- DATA LISTING
-=-=-=-=-
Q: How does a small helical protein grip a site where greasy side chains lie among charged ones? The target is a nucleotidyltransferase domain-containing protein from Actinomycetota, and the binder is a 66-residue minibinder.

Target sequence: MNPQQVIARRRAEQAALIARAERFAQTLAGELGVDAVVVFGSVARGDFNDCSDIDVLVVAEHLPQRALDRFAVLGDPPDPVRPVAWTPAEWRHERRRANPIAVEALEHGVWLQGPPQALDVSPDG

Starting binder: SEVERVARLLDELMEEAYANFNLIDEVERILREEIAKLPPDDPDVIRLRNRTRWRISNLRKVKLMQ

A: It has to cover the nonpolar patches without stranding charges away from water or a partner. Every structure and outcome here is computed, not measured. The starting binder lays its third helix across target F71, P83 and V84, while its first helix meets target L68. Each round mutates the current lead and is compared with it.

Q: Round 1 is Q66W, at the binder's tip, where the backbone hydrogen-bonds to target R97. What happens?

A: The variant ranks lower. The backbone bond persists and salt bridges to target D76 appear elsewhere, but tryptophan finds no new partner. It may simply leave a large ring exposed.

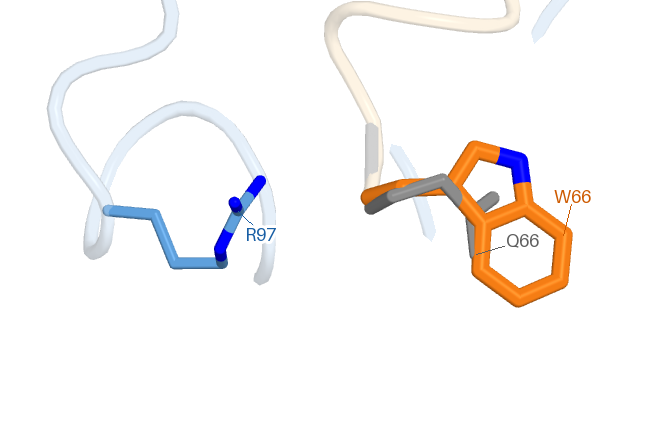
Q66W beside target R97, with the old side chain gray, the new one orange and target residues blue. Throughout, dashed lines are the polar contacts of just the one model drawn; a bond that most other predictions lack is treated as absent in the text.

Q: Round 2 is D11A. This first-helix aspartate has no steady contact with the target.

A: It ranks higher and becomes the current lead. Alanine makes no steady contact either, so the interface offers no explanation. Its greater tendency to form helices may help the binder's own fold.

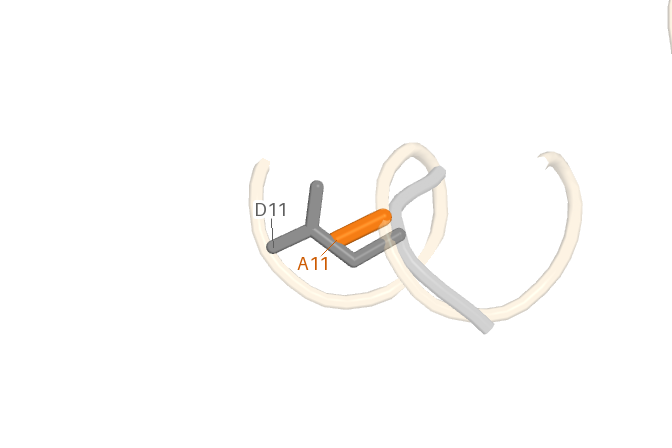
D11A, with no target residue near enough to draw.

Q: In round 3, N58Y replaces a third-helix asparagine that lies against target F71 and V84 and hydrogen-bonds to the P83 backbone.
-=-=-=-=-
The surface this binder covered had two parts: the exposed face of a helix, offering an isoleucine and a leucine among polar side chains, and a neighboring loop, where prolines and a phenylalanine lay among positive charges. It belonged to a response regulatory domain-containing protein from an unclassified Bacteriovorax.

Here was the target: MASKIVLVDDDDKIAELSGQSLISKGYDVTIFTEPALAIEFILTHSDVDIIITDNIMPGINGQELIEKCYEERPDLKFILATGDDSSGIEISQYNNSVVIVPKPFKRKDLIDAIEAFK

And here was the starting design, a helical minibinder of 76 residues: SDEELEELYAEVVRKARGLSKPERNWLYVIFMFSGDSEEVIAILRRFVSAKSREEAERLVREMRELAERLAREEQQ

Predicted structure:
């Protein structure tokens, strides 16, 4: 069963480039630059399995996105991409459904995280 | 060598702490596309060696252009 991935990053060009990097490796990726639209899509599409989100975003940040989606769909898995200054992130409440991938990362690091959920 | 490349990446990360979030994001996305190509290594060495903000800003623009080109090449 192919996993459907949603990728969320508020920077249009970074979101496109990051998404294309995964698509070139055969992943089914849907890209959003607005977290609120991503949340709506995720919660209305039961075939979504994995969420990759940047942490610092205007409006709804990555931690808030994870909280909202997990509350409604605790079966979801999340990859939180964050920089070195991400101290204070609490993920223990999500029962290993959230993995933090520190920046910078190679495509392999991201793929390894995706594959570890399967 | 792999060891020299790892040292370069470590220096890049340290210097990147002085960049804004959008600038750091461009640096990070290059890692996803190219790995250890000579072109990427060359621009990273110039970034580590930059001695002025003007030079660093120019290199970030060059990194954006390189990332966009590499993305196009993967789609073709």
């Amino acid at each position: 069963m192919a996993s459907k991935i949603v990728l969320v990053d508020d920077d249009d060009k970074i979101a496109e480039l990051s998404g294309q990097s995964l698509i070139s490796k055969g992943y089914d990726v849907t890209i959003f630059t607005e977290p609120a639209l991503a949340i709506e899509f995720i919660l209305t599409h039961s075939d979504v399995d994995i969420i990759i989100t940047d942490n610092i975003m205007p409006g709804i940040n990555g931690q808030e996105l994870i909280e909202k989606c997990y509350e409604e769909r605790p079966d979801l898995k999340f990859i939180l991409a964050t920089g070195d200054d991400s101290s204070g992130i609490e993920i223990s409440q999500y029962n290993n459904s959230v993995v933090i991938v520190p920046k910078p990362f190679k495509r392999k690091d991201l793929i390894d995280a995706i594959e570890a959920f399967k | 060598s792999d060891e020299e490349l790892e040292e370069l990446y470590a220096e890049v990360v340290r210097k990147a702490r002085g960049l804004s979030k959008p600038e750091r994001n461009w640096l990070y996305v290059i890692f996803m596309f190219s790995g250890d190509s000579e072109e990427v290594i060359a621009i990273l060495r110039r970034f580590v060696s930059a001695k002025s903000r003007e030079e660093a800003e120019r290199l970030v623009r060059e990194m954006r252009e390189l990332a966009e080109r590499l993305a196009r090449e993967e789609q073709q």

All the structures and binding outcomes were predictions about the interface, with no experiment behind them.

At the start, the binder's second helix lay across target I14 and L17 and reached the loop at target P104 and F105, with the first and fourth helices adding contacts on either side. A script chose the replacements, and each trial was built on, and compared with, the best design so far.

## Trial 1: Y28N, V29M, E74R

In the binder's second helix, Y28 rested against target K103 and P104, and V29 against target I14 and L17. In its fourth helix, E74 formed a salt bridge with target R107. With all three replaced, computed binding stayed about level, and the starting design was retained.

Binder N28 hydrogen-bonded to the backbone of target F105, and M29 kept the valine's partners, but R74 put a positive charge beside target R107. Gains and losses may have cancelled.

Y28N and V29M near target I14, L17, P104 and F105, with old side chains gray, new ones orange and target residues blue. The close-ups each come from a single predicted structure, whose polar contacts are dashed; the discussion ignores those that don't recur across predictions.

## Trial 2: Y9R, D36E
-=-=-=-=-
Check each line of the listing for "beside". Show those that have it.

- SOLUTION TO THIS EXERCISE
Q66W beside target R97, with the old side chain gray, the new one orange and target residues blue. Throughout, dashed lines are the polar contacts of just the one model drawn; a bond that most other predictions lack is treated as absent in the text.
Binder N28 hydrogen-bonded to the backbone of target F105, and M29 kept the valine's partners, but R74 put a positive charge beside target R107. Gains and losses may have cancelled.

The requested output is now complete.